Excluding the fact that this tattoo was the famous over-the-shoulder of Betty Grable, and not Marilyn (I didn't have the heart to correct her), it was interesting to hear the stereotypes of dumb blonde coming out of her mouth.
She asked if I had ever seen Some Like It Hot (DUH ONLY ONE OF MY TOP 3 FAVORITE MOVIES) and went on some story about how the director hated her because she was so stupid (that oft-told story of Marilyn's line with the drawers we've all heard).

I let her rant on for a bit and didn't say much because it's obvious she knows nothing about Marilyn the person and everything about Marilyn the icon, and heard some behind-the-scenes factoid and immediately judged her.  Which is too bad, but c'est la vie, so is the way of the celebrity.
Also, it is interesting to note how much more common it is for women to deride and judge Miss Monroe, more so than men...

I did tell this co-worker that Marilyn created the Dumb Blonde stereotype herself, and not as a mirror of her true personality.  It takes a quick-witted character actress to do that (why do you think they kept casting her in that role? Because she came up with it and was damn talented at it).
And she was troubled.  People think of her as a lush that offed herself, but frankly she could have ended up in the gutter at age 14 and she was one tough broad who used her looks to get somewhere and in turn was used by Hollywood.  They used her all up.  But what a life!  What a legacy!

About her brains--she was not formally educated and this was a sore spot for her, but she fought the big studio system of the 1950s and won, that takes guts and smarts. If Arthur Miller married her, she couldn't have been dumb. At parties held for great novelists of the time, they marveled that she held her own among them, despite her dyslexia and mental illness (which is now believed to have been bipolarism... I know, diagnosis post-mortem is ridiculous, but nonetheless insightful).
She also aspired to improve her intelligence, and the ambition to learn is wasted on dummies.
She was well-read and studiued
I'm not saying she was this incredibly profound, astute mind crushed under the wheel of her profession, but girl had gumption and reason.

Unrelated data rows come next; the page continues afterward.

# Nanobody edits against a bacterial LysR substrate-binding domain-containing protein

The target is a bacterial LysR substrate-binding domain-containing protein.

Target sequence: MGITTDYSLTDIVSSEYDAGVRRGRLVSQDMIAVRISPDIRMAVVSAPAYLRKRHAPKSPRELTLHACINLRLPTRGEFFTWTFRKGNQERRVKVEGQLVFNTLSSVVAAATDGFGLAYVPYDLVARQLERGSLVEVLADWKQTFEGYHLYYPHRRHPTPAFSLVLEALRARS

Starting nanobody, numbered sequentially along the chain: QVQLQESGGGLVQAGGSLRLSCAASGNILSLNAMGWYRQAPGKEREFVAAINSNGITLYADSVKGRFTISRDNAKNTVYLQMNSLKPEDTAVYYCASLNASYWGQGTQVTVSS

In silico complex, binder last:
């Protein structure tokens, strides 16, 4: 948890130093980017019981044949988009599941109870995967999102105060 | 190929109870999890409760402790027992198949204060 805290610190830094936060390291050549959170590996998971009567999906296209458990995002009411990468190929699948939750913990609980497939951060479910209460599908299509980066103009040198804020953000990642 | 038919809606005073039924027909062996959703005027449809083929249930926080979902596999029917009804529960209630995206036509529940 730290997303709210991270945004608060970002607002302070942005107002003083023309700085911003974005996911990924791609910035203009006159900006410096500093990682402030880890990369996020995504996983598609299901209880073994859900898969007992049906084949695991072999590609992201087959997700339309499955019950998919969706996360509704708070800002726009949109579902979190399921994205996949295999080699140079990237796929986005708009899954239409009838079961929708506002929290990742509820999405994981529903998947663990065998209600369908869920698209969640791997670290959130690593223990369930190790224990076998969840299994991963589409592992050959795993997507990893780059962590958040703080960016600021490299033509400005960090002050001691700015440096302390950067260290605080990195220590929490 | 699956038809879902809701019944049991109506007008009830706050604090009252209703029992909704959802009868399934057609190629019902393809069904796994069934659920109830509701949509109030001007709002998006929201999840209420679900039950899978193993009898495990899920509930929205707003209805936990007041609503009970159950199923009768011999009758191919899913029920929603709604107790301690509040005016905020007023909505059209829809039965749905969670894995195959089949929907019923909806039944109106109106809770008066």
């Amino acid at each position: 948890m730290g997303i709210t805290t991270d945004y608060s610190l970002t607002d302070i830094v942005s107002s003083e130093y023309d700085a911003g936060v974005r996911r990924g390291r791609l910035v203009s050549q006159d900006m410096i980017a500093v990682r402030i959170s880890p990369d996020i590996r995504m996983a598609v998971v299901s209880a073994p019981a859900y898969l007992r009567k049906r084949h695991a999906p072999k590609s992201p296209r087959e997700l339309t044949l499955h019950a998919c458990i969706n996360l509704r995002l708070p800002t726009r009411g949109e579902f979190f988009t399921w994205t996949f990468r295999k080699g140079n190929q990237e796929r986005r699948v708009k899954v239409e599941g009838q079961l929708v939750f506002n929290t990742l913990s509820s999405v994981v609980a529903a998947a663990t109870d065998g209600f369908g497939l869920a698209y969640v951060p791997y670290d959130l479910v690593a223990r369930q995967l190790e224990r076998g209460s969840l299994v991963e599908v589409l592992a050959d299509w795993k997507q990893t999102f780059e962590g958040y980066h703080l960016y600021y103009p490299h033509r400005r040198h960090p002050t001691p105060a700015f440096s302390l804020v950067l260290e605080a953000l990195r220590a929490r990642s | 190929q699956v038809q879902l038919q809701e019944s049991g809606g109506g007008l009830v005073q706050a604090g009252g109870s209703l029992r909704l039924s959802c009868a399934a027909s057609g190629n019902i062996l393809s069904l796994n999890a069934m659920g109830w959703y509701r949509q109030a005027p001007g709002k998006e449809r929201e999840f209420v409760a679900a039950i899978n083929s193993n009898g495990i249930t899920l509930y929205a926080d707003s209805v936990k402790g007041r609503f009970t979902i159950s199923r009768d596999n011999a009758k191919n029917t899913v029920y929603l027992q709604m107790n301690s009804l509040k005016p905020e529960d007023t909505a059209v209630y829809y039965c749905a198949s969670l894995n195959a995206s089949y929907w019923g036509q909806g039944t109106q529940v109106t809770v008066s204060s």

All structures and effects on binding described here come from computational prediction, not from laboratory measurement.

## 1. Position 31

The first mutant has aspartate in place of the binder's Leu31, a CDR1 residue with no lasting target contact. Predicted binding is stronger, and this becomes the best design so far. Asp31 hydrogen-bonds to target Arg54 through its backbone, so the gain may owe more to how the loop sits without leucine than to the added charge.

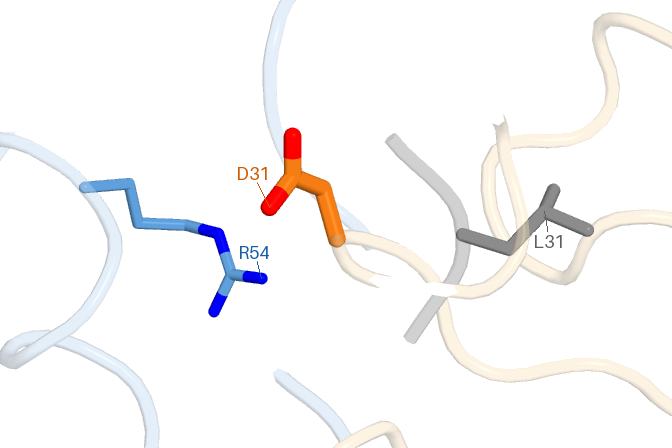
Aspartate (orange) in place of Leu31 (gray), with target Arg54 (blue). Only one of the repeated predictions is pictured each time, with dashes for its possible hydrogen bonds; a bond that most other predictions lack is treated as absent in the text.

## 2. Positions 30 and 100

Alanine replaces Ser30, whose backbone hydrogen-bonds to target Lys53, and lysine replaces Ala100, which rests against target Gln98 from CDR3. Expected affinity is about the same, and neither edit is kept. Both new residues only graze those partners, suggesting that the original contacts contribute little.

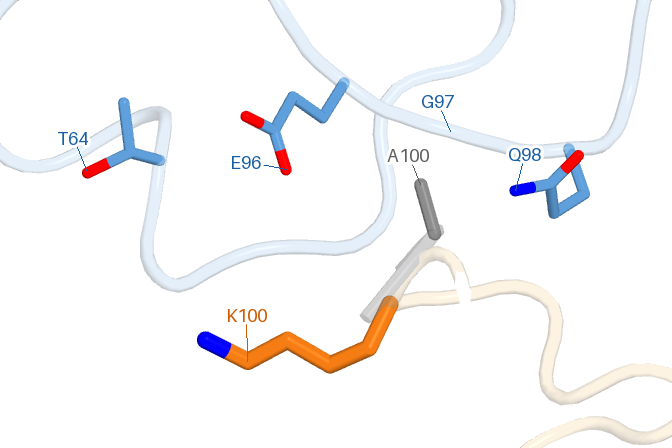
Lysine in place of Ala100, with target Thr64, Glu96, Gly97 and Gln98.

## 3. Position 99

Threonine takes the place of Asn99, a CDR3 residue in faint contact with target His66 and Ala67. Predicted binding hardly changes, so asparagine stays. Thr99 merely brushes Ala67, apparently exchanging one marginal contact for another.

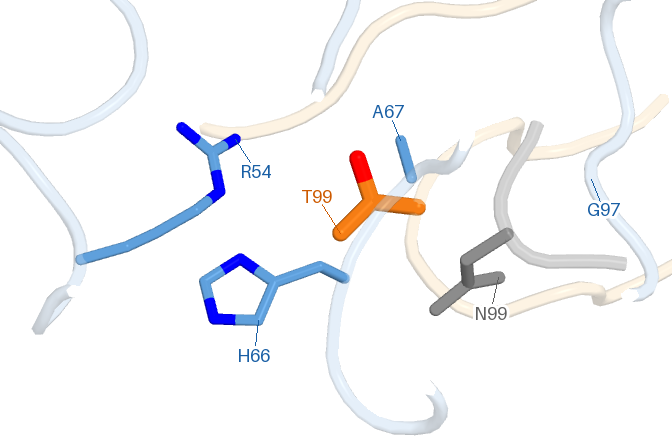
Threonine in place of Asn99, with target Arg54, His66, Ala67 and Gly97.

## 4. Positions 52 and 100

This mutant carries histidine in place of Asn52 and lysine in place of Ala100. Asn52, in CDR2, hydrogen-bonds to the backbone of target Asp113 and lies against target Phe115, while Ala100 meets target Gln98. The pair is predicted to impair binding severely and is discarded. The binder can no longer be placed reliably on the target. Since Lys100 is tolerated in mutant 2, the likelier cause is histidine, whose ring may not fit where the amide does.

We've just got to keep the balance--don't label her as a stupid pretty face, and don't assume on the other end of the spectrum that "if she had lived" she would have cured cancer or something.
Like I always say, educate yourself and make your own conclusions. Read her book, listen to her interviews, watch her films.  It is daunting, but Joyce Carol Oates' Blonde is incredible.

Did I mention she read Ulysses? which is one of my life goals?






“Imperfection is beauty, madness is genius and it's better to be absolutely ridiculous than absolutely boring.” 

“When it comes down to it, I let them think what they want. If they care enough to bother with what I do, then I'm already better than them.” 


“I've never fooled anyone. I've let people fool themselves. They didn't bother to find out who and what I was. Instead they would invent a character for me. I wouldn't argue with them."

5 comments:

  1. That first quote does not belong to Marilyn Monroe but to Timothy Leary.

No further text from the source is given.